(Records contained in a dataset)

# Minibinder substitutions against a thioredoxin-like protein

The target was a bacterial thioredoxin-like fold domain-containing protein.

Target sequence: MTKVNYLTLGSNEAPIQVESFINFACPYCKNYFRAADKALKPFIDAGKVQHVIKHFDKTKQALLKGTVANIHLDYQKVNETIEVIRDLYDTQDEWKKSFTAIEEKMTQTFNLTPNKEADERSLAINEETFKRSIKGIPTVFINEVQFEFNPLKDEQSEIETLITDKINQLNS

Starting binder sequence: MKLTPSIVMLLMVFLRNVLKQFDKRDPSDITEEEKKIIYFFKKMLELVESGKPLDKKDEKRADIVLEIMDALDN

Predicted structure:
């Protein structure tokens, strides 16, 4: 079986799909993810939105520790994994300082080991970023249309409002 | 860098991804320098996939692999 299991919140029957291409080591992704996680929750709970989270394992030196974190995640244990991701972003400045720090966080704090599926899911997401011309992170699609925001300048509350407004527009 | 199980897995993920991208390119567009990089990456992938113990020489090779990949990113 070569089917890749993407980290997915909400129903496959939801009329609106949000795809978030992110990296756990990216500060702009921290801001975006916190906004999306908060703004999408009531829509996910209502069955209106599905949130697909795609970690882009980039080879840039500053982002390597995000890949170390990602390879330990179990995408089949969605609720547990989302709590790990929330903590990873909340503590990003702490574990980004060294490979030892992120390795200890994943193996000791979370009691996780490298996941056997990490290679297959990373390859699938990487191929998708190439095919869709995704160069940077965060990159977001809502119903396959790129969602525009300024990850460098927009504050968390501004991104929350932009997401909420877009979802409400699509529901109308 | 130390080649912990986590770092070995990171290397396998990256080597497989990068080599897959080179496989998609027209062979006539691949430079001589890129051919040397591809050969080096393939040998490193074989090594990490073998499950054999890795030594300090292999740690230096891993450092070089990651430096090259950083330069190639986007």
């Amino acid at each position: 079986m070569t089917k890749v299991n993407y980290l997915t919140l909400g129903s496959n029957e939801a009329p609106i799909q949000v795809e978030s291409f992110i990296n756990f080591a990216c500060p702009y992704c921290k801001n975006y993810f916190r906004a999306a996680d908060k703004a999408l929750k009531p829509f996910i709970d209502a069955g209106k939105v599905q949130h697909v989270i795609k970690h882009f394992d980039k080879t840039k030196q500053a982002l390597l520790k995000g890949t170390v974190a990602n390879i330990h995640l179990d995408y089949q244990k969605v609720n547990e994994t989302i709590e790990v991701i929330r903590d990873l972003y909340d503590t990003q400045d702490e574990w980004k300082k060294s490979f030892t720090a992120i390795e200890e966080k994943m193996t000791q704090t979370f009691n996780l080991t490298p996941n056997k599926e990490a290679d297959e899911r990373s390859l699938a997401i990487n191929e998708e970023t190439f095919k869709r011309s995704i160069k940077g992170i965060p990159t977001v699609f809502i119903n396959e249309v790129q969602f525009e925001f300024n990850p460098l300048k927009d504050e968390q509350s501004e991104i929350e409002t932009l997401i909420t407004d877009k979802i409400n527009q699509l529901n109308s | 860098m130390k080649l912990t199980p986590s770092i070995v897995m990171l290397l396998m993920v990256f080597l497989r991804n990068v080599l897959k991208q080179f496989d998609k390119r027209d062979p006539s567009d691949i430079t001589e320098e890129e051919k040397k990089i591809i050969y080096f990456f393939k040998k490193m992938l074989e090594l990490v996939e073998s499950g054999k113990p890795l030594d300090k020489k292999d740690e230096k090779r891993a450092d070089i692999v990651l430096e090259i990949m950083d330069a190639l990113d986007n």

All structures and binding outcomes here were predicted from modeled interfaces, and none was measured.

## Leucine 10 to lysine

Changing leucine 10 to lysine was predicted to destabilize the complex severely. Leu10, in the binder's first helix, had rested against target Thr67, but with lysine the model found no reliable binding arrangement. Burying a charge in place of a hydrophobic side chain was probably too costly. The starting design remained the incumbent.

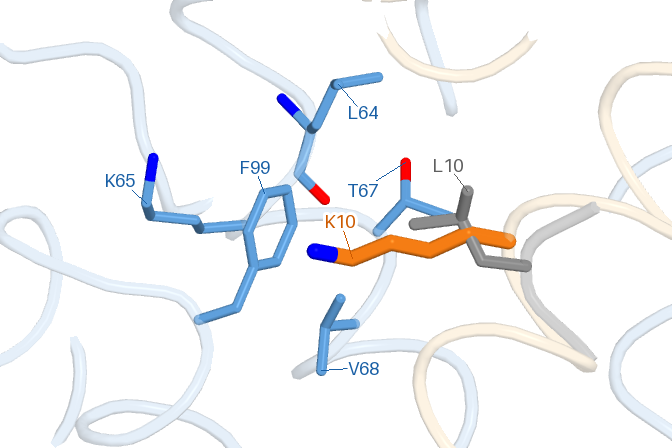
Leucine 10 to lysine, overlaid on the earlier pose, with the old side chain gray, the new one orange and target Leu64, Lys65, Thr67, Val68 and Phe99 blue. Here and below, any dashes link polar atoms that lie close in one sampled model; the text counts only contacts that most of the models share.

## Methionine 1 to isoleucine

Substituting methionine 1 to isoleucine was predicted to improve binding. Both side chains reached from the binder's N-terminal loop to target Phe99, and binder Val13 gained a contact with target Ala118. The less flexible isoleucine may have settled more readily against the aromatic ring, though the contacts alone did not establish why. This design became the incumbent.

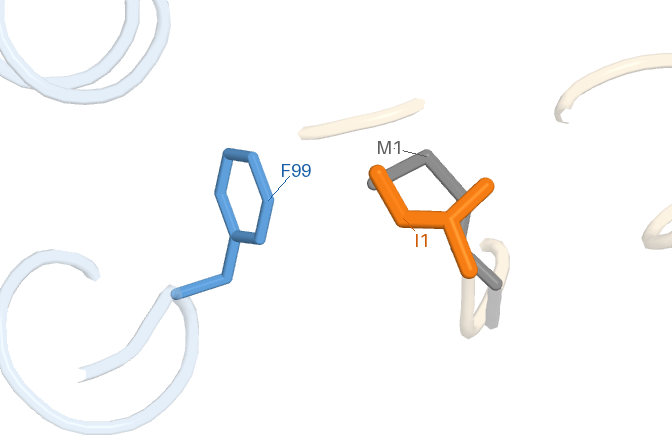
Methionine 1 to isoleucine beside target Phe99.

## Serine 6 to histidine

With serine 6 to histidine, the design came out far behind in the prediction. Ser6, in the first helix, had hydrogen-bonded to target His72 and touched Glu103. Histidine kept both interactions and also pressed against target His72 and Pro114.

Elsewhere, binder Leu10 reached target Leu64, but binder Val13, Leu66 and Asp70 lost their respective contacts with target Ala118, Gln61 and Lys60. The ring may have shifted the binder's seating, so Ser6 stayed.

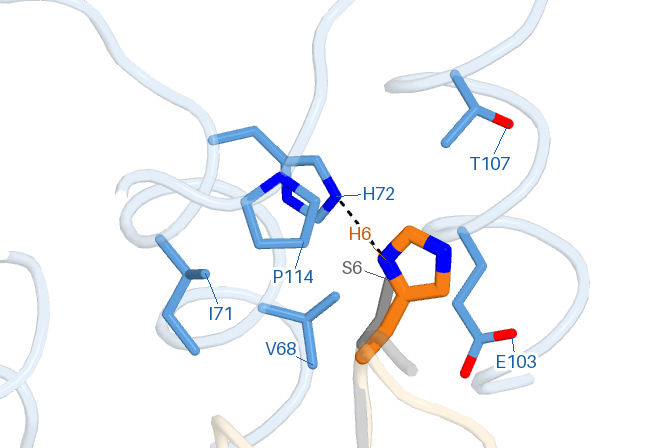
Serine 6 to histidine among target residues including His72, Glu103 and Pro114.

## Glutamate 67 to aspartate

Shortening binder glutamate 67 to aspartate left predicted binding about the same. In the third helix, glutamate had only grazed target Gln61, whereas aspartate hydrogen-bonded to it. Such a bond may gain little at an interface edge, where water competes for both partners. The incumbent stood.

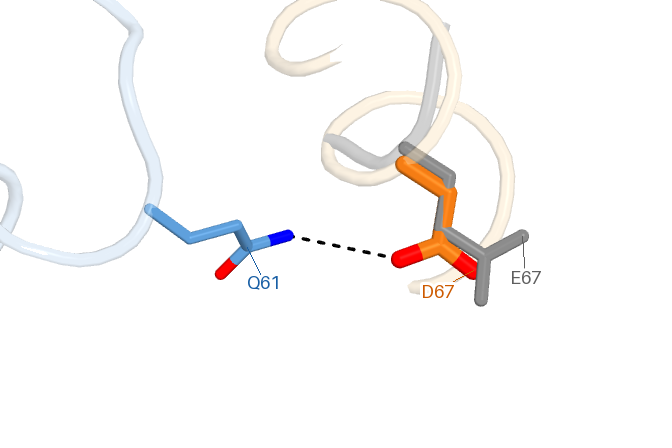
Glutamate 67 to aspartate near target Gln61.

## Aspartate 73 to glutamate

▸ **Assignment**: Take every line above where "first" appears and copy it.

▸ **Result for this exercise**:
Changing leucine 10 to lysine was predicted to destabilize the complex severely. Leu10, in the binder's first helix, had rested against target Thr67, but with lysine the model found no reliable binding arrangement. Burying a charge in place of a hydrophobic side chain was probably too costly. The starting design remained the incumbent.
With serine 6 to histidine, the design came out far behind in the prediction. Ser6, in the first helix, had hydrogen-bonded to target His72 and touched Glu103. Histidine kept both interactions and also pressed against target His72 and Pro114.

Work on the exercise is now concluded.